3. If you failed to meet the 9/1 certification deadline, can you continue to operate? A: No. However, if you met the 7/1 local approval/pending local approval deadline and filed the state application by 8/1, you are still considered “established” and do not forfeit your application fees. Nonetheless, you must cease operation until the state rules on your application.

4. Will there be a license fee(s) in addition to the application fee(s)? A: Yes. The license fees will be set in the spring. Start saving your money (what little you have) now!

5. Does the 2 year residency requirement also apply to employees and managers? A: Yes. As you know, I do not necessarily agree with this, but that is the state’s interpretation until a district court judge rules otherwise. You should also assume the felon criminal conviction rules for owners applies equally to employees and managers.
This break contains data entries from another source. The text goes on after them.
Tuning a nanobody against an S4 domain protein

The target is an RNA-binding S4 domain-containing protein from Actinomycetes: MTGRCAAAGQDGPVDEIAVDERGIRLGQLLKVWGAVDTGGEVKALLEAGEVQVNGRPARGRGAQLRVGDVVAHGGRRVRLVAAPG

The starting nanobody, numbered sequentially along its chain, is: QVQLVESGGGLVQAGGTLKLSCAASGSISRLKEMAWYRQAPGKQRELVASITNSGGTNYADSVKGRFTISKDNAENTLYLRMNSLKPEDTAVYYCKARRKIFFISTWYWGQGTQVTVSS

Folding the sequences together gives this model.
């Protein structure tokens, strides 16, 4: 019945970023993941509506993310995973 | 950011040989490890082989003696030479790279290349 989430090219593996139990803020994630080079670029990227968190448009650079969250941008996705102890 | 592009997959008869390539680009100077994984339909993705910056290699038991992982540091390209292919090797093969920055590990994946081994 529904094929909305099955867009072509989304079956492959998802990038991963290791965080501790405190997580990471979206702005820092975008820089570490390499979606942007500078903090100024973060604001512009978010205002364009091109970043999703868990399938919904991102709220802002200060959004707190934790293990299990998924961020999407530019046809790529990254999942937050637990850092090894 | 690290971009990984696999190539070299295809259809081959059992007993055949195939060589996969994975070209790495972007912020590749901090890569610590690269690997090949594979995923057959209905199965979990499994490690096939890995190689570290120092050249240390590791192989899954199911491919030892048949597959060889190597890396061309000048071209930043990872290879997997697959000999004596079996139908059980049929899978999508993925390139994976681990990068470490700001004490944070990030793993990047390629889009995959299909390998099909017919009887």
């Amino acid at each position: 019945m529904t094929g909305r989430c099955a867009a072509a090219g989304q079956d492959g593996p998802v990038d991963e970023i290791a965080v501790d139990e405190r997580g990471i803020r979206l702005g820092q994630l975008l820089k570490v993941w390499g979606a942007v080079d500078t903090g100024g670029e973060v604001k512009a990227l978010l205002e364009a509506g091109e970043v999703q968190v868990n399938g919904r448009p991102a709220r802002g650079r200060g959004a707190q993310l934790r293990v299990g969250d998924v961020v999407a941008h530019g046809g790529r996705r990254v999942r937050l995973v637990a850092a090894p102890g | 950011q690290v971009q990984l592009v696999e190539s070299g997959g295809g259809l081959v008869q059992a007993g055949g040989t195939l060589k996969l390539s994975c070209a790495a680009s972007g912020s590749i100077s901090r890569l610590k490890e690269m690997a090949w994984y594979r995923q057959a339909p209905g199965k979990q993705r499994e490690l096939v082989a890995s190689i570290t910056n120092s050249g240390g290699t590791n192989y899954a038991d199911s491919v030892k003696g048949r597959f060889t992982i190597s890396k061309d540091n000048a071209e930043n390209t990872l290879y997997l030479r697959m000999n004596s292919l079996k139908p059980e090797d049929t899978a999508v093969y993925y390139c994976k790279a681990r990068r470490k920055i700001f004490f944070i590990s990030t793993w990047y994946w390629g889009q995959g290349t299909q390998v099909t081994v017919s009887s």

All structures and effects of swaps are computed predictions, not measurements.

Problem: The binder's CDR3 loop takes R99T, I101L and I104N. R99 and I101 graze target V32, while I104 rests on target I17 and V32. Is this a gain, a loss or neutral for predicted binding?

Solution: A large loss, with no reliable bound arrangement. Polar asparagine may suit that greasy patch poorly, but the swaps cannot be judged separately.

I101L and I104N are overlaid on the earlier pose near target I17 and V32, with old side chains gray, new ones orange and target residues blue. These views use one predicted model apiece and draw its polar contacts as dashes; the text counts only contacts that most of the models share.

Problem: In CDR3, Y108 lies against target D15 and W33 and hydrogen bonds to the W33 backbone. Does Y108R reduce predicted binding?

6. Can municipalities impose a different standard for who is permitted to own a MMJ business? A: No, it is the state who decides this issue. For instance, Fort Collins enacted an ordinance prohibiting someone from owning a MMC/MIP if the have a felony within 10 years of the completion of the sentence (the state limits this to 5 years).

7. Can municipalites use a different standard of measurement for the distance between MMCs, schools, day cares, etc.? A: No, the “pedestrian access” standard set from in CRS 12-43.3-308(d)(II) will be applied.